Yes, but only add about 2 lbs of the 95/5 solder to 100 lbs of wheelweight (or 4 lbs of 50/50). Anything more than 2% tin is a waste. It improves "castability" (alloy flow), but does almost nothing to make the alloy harder.
 
The Tin makes the melt flow better and produces nicier(shinier) bullets it also makes a big difference when looking at cast bullet performance(expansion). It helps prevent bullet fracturing on expansion, and bullets are not as brittle as bullets that are heavy in antimony content without extra tin.

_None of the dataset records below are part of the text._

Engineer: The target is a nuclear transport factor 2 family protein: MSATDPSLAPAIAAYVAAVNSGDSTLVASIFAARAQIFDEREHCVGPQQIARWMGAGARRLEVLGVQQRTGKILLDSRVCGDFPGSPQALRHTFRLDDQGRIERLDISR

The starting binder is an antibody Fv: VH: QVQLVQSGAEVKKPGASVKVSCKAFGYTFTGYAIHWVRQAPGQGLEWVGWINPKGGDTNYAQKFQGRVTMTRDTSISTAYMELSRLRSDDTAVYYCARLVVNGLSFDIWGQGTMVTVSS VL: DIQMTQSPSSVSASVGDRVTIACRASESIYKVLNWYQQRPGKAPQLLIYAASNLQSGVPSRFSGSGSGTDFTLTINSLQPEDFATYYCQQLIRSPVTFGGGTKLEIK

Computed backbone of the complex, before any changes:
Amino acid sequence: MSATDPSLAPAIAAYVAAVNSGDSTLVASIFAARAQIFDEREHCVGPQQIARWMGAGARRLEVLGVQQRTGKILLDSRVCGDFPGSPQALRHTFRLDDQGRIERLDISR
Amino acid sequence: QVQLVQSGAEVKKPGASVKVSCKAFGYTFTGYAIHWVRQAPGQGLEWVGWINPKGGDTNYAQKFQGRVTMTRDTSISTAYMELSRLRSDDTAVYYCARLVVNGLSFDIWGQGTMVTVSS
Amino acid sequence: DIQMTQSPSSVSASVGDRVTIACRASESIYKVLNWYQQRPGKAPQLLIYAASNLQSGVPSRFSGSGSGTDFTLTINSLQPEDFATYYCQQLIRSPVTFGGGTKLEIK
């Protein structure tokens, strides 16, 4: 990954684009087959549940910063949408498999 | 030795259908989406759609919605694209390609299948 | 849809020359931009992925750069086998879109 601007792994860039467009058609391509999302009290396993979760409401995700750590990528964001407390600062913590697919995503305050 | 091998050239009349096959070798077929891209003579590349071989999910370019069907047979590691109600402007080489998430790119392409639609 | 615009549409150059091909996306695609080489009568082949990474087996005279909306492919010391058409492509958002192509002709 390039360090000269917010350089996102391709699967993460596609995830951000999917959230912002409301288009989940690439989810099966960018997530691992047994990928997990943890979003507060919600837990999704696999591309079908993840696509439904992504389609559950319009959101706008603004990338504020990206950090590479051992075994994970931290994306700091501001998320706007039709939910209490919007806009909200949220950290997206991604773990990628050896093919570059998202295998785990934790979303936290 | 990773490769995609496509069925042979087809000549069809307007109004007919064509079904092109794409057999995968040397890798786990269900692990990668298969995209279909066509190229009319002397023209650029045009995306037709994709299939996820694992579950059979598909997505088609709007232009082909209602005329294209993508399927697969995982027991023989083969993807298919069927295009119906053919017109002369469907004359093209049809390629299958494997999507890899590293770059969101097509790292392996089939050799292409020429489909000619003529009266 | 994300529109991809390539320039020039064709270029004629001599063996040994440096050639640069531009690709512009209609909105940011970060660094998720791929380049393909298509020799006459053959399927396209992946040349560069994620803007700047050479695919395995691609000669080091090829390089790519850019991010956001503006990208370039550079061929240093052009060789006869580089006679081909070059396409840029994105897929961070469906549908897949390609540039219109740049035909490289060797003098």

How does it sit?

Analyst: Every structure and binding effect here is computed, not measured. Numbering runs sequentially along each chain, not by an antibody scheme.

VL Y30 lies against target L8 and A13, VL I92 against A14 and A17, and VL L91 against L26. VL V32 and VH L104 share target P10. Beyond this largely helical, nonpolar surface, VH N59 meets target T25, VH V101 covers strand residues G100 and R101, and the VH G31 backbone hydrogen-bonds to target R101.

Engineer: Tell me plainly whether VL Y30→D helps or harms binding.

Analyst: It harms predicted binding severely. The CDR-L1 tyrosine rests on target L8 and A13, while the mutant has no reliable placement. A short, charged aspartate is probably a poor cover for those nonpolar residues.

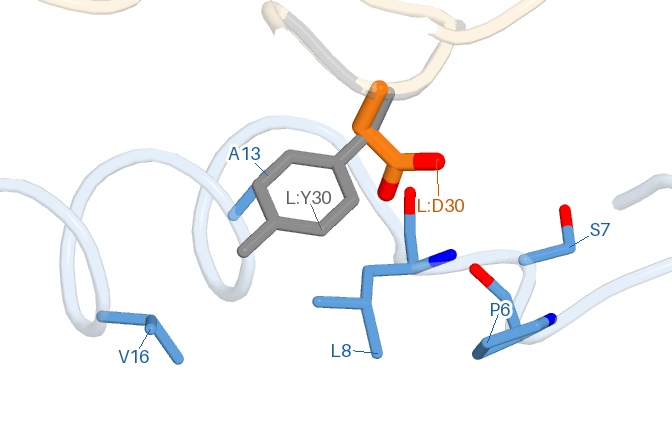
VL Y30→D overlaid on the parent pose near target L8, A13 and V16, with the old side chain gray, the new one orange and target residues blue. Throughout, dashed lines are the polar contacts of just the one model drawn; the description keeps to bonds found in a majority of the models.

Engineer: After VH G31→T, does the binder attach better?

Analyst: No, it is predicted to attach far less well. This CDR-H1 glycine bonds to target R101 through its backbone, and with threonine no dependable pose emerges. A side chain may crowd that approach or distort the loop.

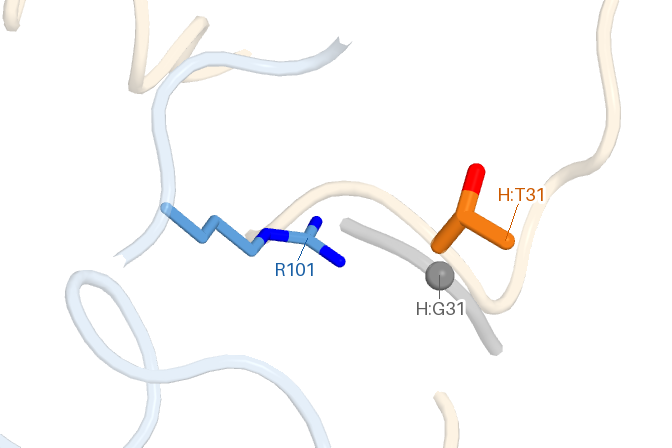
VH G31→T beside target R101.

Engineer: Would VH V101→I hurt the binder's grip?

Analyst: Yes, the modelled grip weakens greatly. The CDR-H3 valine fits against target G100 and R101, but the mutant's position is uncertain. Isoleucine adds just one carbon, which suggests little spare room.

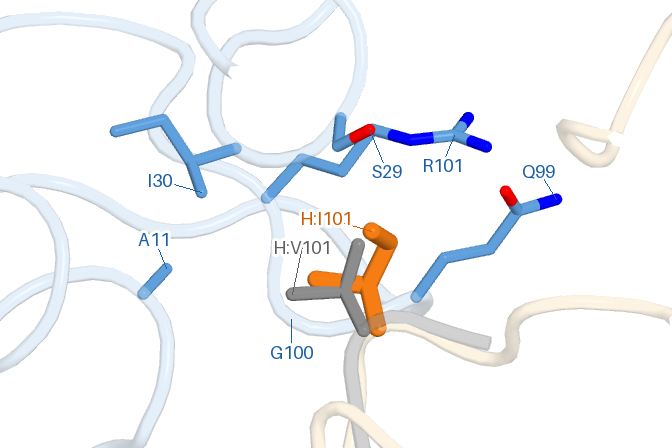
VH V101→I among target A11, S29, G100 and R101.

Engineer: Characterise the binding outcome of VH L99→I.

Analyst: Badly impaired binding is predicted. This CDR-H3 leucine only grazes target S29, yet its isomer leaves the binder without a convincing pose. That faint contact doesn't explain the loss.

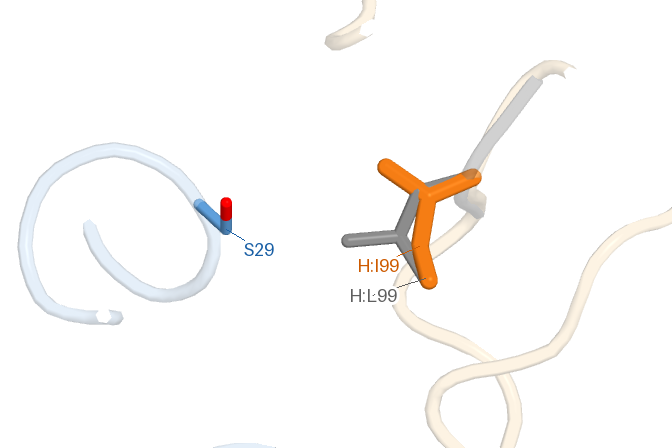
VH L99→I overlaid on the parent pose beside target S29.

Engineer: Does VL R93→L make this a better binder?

In my expansion tests some very hard bullets fractured at 2000+fps, and did not when 3% tin was added, these bullets where over BHN20. The reason most people don't add much or any tin, especially commercial outfits is the high cost of tin.
 
Ben, I'll bet even you don't remeber when toothpaste tubes were made of tin?
I used to just cut off the top with the base and threads which were made of something else and throw the rest in the melting pot.
 
Ben, I'll bet even you don't remeber when toothpaste tubes were made of tin?
I used to just cut off the top with the base and threads which were made of something else and throw the rest in the melting pot.

I remember doing this with my father in the late 60's and boy what a stink. he being a machinist/mill wright would save all mannerisms of tubes with lubes, glues etc. Some of the residues problably aided in the fluxing as well.